– Мои ключи у тебя?
– Ага.
Она протягивает связку, я отпираю дверь. Говард несется к своей миске и шумно лакает воду. Онни нерешительно топчется на пороге. Не глядя на нее, швыряю плащ на перила, иду на кухню к Говарду и решаю попросить ее уйти. Прячу голову в чистое кухонное полотенце, нарочито долго вытираю волосы, чтобы собраться с мыслями. Мне жаль девчушку. У нее явно большие проблемы, но в своем теперешнем состоянии я не смогу ей помочь. У меня нет ни сил, ни возможностей. Нужно как следует обдумать то, что я сегодня узнала.
– Ну? Вы довольны? – спрашивает она. – Вам как, нравится?
– Что именно?
Недоуменно выглядываю из-под полотенца. Она обводит кухню руками. Утренний беспорядок – лужицы пролитого молока, груда грязных мисок из-под хлопьев, детские рисунки, свернутый подгузник – исчезли. Все поверхности вычищены, сливная полка раковины пуста. Ведро и швабра стоят у стены. В воздухе остро пахнет антисептиком и лимоном. Кухонный стол, прежде заваленный бумагами, пуст.
– Как это мило с твоей стороны! – восклицаю я, испытывая смешанные чувства. – Ты убралась!
Она стоит с моим плащом в руках, стряхивает капли воды и оглядывается в поисках подходящего места, чтобы повесить его сушиться.
– Здесь было очень грязно.
– Как мило… Я поражена.
Она смотрит мне в глаза и задирает подбородок, словно пытаясь сократить расстояние между нами.
– Зак ненавидит беспорядок, – заявляет она. Свет падает так, что размазанная тушь на щеке кажется синяком. – Он говорит, что вы неряха. Он попросил меня все убрать. Я сделала это ради него!
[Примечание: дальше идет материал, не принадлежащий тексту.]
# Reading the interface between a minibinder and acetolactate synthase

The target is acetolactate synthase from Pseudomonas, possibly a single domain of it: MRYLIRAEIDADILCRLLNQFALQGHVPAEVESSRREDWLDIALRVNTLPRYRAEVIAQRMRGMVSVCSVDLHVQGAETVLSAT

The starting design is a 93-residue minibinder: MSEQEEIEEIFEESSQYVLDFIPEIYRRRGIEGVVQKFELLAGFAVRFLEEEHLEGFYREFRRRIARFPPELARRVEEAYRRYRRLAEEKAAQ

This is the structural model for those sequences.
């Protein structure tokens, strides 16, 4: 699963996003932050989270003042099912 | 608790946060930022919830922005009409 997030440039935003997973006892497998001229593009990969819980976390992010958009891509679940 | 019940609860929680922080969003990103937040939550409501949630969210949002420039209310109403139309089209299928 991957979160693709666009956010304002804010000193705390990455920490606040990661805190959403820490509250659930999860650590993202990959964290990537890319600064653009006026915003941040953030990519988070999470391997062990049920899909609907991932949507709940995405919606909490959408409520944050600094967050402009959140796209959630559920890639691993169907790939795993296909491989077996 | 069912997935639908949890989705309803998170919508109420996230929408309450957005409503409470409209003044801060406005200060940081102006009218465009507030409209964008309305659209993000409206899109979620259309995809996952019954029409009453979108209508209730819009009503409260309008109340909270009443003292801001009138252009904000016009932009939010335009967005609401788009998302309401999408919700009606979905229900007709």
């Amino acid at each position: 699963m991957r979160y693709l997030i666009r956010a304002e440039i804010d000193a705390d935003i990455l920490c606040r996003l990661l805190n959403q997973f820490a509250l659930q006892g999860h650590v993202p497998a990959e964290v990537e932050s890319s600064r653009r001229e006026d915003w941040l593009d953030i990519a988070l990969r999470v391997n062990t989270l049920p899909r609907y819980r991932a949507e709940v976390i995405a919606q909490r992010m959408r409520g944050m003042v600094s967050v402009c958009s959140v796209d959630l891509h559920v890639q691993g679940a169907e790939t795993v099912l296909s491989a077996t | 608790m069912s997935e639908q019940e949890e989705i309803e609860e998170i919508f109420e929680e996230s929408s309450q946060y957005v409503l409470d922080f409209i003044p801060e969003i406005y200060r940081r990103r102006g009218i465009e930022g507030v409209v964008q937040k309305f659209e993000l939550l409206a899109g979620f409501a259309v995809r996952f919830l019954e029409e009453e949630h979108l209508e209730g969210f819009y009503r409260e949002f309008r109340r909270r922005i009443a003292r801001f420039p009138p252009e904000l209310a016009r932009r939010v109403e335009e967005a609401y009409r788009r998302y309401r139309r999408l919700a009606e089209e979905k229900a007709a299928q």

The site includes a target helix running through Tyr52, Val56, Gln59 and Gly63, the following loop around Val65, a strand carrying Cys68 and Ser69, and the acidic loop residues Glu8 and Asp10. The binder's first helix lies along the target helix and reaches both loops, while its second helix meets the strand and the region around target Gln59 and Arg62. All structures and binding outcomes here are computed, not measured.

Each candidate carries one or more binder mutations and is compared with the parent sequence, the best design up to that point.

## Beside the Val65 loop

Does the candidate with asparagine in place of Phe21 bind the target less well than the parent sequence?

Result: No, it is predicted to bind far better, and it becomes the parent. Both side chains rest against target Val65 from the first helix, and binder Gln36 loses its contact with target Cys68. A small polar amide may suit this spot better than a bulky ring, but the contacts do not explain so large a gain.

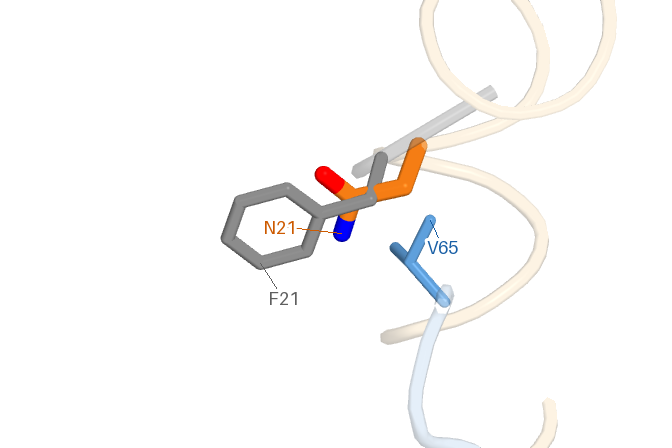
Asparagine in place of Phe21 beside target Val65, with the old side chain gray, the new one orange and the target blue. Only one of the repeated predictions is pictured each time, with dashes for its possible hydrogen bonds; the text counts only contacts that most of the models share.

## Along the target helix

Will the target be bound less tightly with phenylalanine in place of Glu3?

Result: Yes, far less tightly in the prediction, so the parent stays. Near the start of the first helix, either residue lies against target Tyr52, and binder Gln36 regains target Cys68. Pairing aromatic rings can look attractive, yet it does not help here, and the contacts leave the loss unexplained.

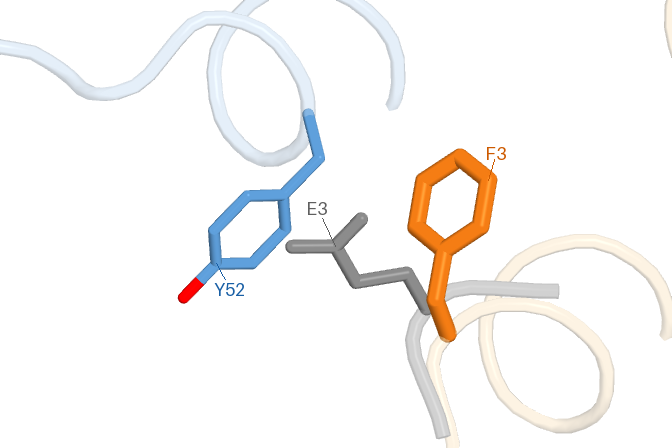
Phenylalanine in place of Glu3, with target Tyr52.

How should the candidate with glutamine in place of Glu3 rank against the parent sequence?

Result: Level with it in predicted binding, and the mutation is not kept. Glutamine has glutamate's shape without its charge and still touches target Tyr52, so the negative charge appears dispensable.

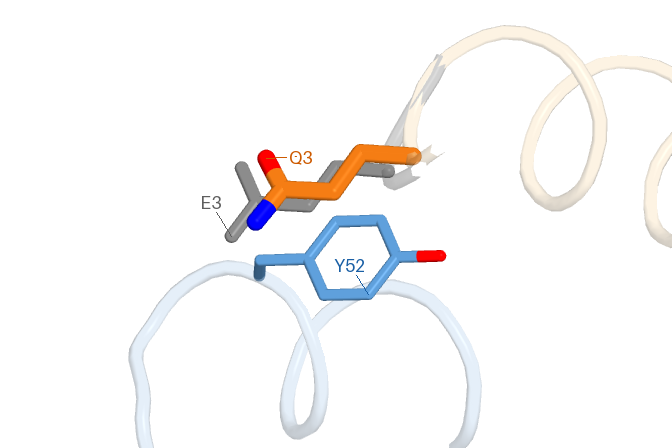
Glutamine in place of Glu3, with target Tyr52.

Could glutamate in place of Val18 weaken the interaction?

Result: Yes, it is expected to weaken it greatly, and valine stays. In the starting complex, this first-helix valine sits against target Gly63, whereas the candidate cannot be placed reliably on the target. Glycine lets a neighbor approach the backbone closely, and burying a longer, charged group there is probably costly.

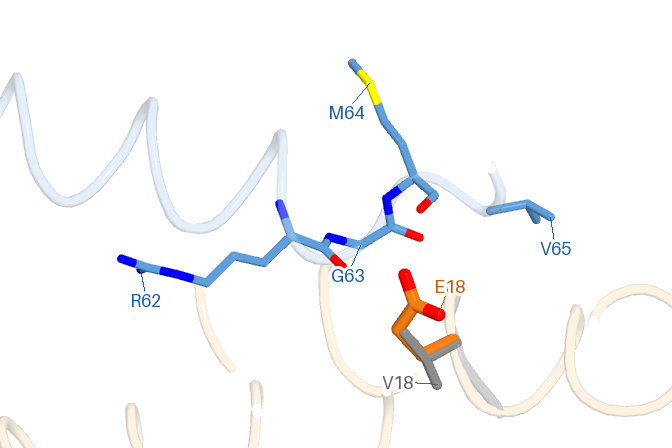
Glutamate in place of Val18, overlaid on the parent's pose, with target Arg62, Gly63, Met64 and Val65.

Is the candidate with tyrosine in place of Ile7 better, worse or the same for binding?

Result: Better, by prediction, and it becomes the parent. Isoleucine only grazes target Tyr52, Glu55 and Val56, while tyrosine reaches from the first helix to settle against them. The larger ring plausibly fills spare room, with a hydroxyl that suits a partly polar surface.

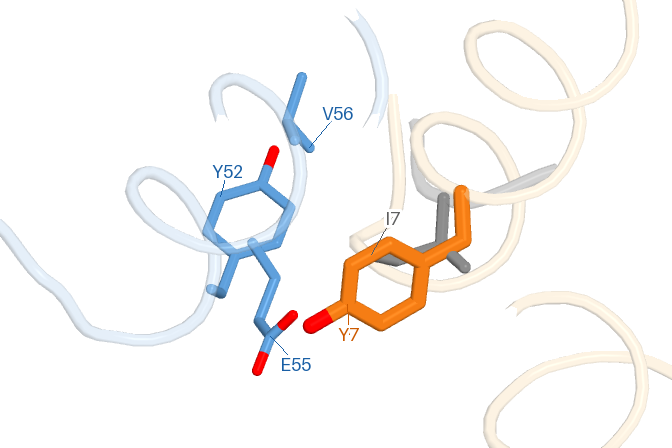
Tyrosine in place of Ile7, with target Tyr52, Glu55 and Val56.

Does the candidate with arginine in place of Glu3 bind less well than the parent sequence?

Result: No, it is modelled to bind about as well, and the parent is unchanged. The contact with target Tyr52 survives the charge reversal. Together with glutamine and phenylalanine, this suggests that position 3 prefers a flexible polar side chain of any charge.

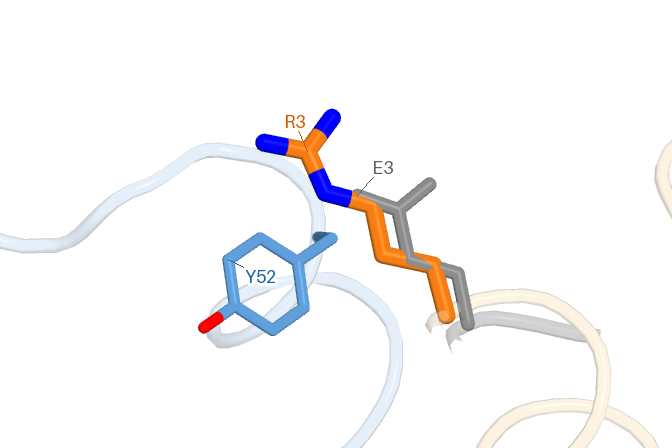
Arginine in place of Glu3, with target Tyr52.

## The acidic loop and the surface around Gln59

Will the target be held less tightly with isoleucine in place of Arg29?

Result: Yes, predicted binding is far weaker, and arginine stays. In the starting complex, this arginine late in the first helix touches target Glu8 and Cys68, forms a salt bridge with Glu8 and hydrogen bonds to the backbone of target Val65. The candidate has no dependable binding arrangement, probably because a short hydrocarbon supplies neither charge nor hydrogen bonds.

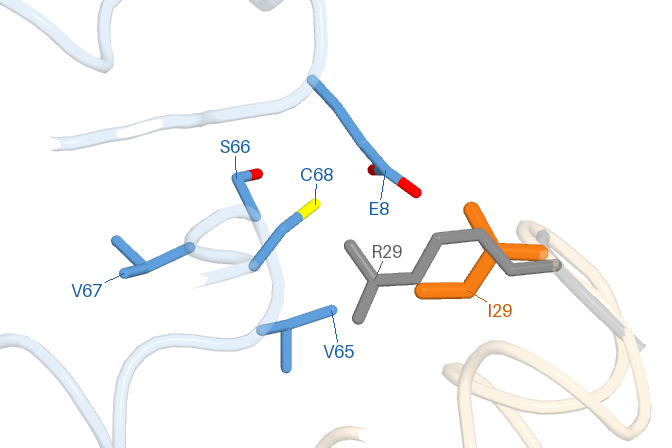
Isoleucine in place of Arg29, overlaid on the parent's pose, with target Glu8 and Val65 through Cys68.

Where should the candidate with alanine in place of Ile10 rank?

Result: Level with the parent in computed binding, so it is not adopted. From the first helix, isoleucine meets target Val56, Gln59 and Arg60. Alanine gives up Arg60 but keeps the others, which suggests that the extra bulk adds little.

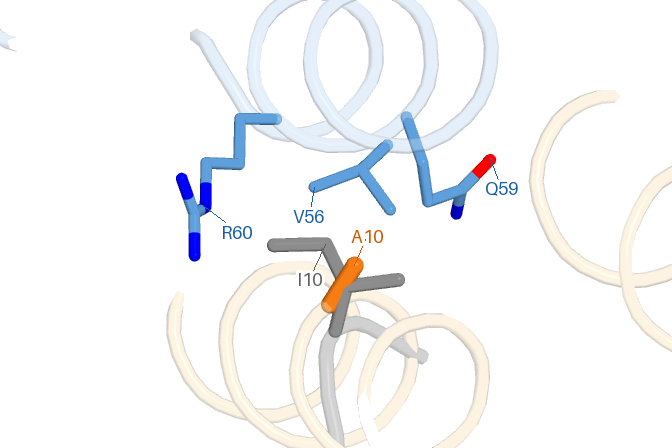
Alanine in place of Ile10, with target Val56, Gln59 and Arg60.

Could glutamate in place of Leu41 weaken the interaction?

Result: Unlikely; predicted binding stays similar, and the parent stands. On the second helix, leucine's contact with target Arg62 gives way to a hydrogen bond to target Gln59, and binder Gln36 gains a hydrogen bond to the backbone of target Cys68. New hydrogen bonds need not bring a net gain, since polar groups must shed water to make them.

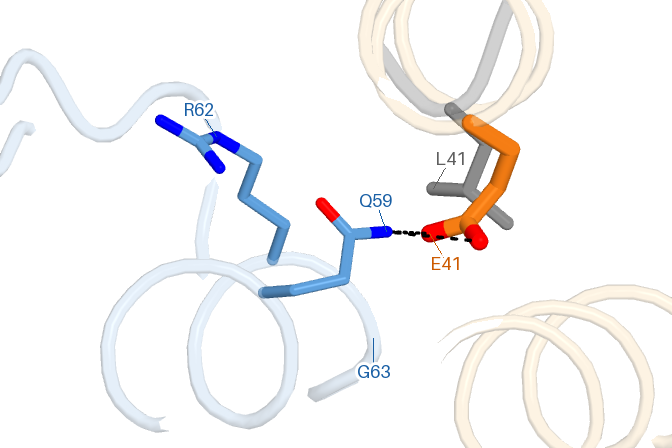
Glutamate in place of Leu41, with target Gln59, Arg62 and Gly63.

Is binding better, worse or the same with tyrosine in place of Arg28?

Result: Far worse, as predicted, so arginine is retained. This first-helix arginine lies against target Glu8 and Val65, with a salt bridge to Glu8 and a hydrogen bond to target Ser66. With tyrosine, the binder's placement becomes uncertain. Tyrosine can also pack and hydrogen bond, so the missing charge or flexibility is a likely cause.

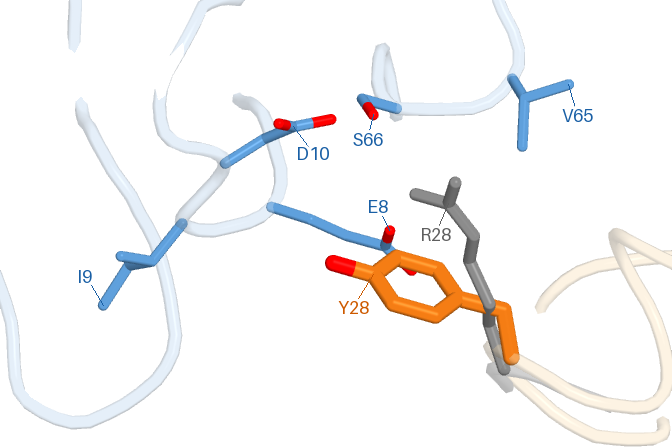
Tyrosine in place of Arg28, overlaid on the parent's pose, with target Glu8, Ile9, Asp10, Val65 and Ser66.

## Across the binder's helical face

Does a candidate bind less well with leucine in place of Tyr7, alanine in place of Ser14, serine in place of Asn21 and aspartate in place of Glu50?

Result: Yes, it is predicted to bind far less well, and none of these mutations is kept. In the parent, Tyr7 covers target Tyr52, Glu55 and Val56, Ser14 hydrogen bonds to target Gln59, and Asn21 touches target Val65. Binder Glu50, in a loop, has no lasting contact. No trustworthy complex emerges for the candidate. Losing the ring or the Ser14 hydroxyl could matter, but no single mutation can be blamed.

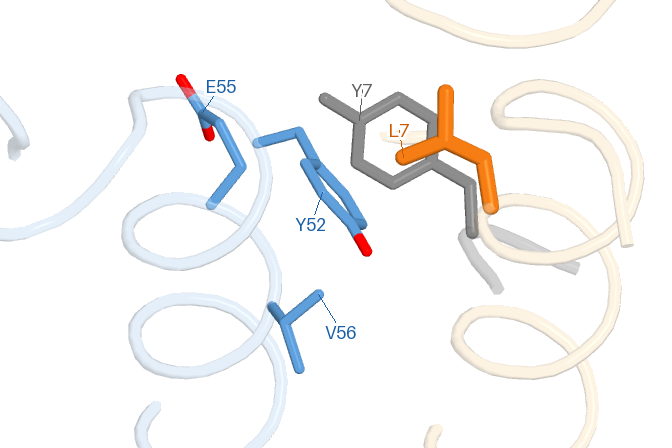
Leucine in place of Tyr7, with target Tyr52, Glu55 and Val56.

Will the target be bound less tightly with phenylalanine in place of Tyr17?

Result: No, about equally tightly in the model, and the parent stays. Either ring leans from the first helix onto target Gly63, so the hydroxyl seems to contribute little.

Стою на лестничной площадке, прислонившись спиной к стене. В рот будто мела насыпали, голова гудит. Онни хлопочет на кухне, стучит дверцами шкафчиков. Не знаю, что она там ищет. Я считала, что ее прислали меня отвлечь, только теперь уже не уверена. Неужели она и есть тот след, который я искала?
Правду она мне не скажет. Я пыталась расспросить ее, но девочка замкнулась.
– Когда он так сказал? – спросила я. – Что ты имеешь в виду? О чем ты вообще говоришь? Зачем ты здесь?
Она отшатнулась, села на стул и съежилась. Потом извинилась:
– Зря я это сказала. Осталась одна и напридумывала себе невесть чего. Не обращайте внимания, я всегда несу чушь! Не сердитесь.
Мне хотелось вытрясти из нее правду. Однако я напомнила себе, что она лишь подросток, причем довольно инфантильный.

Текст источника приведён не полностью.